Наутро, как справедливо и предполагал Фужеров, доблестный милиционер Хохлов не явился к нему и не отчитался о своих ночных похождениях. Некоторое время Фужеров раздумывал, потом молча оделся, вышел из дома и направился прямиком в отделение милиции. Там он узнал: Хохлова сегодня никто не видел, и где он находится, неизвестно, что является довольно странным, поскольку милиционер Хохлов – человек пунктуальный и всегда заранее докладывает о предстоящих отлучках.

Выяснив то, что ему было нужно, Фужеров отправился на почту и дал телеграмму следующего содержания: «Кинешма. Мало-Пролетарская ул., д.4, Н.Н. Всесвятскому.

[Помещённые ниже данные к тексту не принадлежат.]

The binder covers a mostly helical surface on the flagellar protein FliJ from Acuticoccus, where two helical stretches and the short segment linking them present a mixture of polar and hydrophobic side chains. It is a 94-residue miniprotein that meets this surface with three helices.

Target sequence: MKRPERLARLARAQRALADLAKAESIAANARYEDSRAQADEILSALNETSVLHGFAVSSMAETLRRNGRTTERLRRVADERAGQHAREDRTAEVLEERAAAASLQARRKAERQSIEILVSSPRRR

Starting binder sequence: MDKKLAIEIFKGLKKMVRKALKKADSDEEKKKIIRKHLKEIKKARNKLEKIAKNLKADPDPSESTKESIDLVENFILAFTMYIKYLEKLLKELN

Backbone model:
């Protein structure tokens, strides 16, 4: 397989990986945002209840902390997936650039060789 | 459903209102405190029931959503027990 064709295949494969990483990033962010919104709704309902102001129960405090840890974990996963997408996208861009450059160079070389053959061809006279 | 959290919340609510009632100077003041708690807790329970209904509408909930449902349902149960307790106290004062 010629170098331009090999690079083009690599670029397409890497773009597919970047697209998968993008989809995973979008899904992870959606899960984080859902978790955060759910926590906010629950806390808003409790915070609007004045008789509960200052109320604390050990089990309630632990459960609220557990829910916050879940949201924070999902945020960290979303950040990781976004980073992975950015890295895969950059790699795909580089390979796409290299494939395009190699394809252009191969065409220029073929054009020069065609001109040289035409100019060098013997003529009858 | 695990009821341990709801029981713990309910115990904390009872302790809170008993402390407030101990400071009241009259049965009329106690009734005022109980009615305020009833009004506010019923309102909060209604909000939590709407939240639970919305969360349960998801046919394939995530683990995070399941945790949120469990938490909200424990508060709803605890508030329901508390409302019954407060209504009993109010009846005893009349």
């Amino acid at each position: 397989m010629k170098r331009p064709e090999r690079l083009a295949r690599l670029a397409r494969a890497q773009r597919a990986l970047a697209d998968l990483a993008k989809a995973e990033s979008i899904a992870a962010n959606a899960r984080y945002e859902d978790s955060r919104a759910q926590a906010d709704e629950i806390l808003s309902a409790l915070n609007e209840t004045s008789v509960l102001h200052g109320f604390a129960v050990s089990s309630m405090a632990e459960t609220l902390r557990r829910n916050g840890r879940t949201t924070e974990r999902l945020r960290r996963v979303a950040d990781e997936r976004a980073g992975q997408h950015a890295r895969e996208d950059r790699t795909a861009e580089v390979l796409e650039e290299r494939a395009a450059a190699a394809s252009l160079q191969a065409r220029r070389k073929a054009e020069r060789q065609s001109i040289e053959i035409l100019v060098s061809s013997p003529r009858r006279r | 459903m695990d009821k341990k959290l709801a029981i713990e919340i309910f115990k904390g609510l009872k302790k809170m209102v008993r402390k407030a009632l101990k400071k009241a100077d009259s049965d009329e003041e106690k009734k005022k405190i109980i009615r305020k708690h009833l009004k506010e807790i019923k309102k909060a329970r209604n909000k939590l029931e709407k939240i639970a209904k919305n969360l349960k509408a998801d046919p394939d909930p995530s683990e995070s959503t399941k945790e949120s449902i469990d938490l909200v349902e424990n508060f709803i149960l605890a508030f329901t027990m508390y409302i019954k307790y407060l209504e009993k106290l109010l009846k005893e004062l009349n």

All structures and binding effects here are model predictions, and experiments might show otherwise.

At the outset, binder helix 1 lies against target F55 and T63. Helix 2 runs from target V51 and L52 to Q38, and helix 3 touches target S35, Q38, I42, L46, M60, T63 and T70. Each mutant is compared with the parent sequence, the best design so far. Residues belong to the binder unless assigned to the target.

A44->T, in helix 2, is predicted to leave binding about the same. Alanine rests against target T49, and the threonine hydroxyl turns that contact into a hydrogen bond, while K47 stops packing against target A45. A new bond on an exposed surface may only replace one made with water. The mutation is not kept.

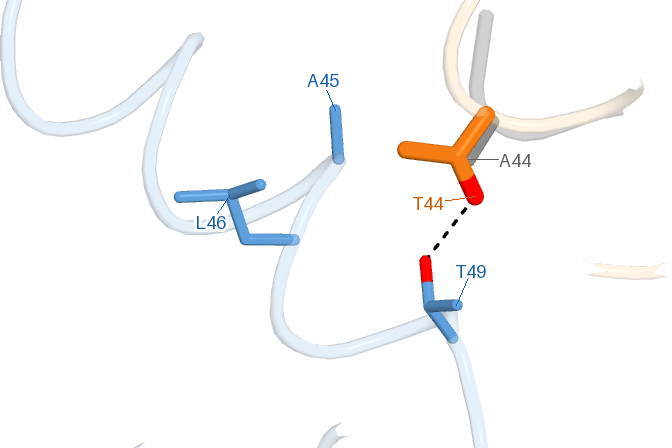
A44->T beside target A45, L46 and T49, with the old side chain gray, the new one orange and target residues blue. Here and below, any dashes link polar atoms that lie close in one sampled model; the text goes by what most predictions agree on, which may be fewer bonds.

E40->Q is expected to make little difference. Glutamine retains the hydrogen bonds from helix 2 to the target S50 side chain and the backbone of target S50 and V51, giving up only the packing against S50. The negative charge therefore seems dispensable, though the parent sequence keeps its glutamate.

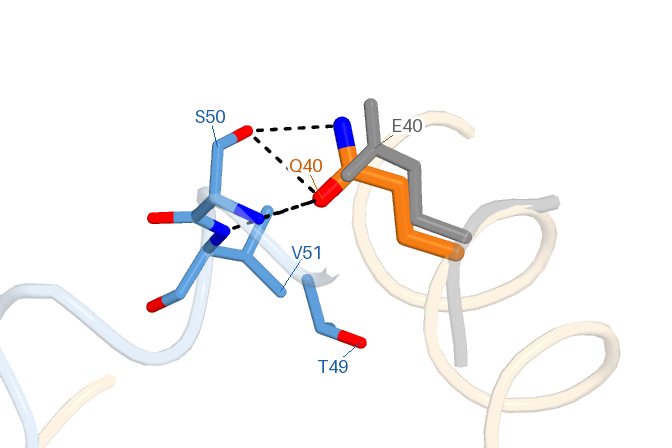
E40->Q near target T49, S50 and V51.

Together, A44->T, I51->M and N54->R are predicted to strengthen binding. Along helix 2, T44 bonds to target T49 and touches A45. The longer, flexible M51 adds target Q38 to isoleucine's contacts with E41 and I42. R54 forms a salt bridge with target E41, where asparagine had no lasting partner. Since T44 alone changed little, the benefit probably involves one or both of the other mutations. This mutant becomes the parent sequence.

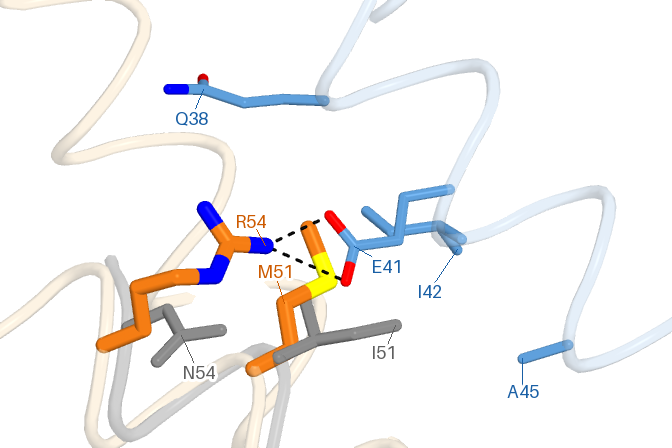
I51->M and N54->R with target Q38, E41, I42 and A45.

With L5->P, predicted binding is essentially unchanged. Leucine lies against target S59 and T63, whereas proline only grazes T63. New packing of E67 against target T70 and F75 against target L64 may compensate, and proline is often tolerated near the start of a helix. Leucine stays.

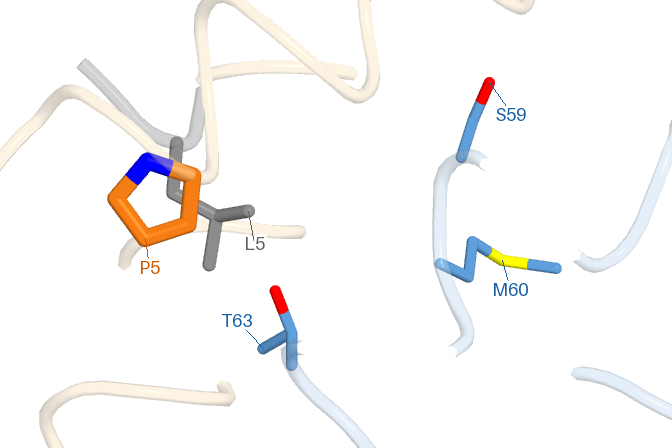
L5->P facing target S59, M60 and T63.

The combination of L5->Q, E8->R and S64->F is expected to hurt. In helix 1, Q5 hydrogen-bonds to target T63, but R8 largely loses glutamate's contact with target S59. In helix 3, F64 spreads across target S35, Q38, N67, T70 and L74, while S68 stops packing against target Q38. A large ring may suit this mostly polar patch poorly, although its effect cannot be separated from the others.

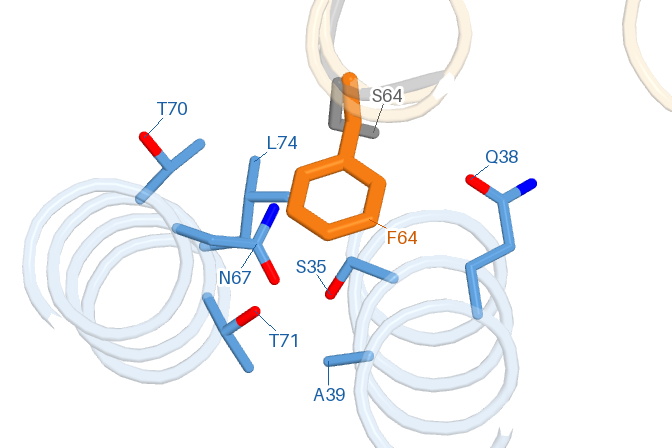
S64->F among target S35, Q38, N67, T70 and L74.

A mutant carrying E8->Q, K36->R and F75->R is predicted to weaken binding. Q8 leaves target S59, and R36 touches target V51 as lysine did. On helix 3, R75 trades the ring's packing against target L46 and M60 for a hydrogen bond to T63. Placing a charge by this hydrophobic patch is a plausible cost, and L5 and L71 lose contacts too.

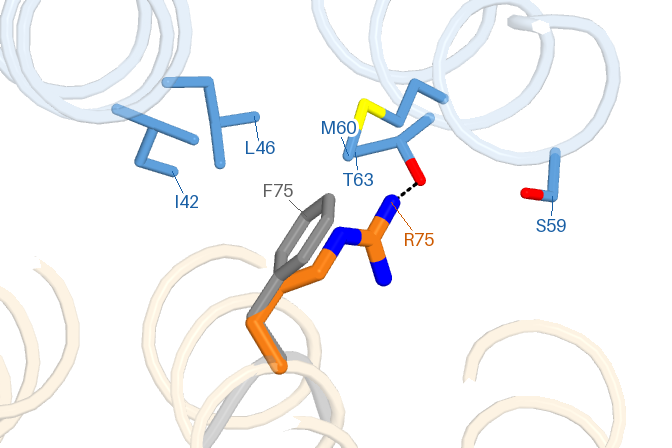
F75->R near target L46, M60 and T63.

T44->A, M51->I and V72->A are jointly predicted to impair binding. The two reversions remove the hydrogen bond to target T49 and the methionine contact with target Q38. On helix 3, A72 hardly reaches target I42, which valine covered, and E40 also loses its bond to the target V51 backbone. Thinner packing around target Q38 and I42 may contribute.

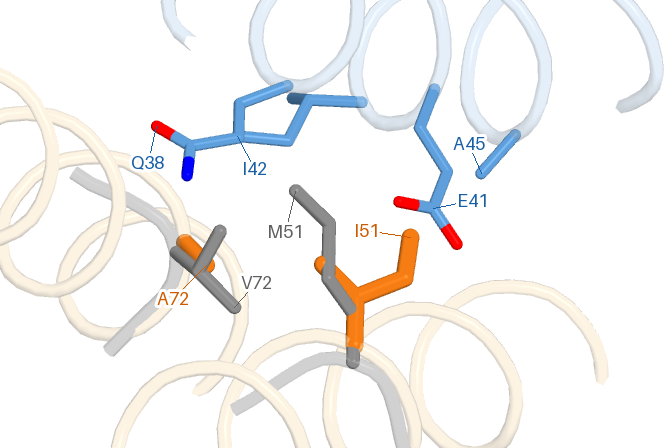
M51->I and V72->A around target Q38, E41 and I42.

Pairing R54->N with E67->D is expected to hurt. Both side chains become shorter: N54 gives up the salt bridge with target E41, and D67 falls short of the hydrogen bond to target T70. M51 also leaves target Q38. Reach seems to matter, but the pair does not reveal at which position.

Срочно приезжай. Они здесь. Фужеров».

ГЛАВА 6
1

Начальник горотдела НКВД товарищ Шахов, как всегда в предобеденный час, находился на своем наблюдательном пункте, в башенке, и зорким оком оглядывал вверенную ему территорию Соцгорода. Как всегда, ничего особенного не происходило. Все тот же дым, все та же пыль, все те же лица…Тоска смертная. Как вырваться из этой глухомани?

Он отложил в сторону бинокль, сел за столик и задумался.

А стоит ли суетиться? Возможно, следует вести себя осторожней. Так сказать, не высовываться. Его предшественник кончил неважно: понижен в звании и отправлен оперуполномоченным в систему исправительных заведений на край света, в Абакан. Почему – история темная. Были, говорят, какие-то «контры» с секретарем горкома Логидзе. Теперь Логидзе нет в живых, но в судьбе предшественника вряд ли что изменится. Так и будет трубить в каком-нибудь лагере в Сибири. Хотя, собственно, какая разница: Соцгород, Абакан…Черные дыры! Вот Москва, Ленинград…

Особенно Ленинград – Питер! Как-никак родина. Он там родился, вырос…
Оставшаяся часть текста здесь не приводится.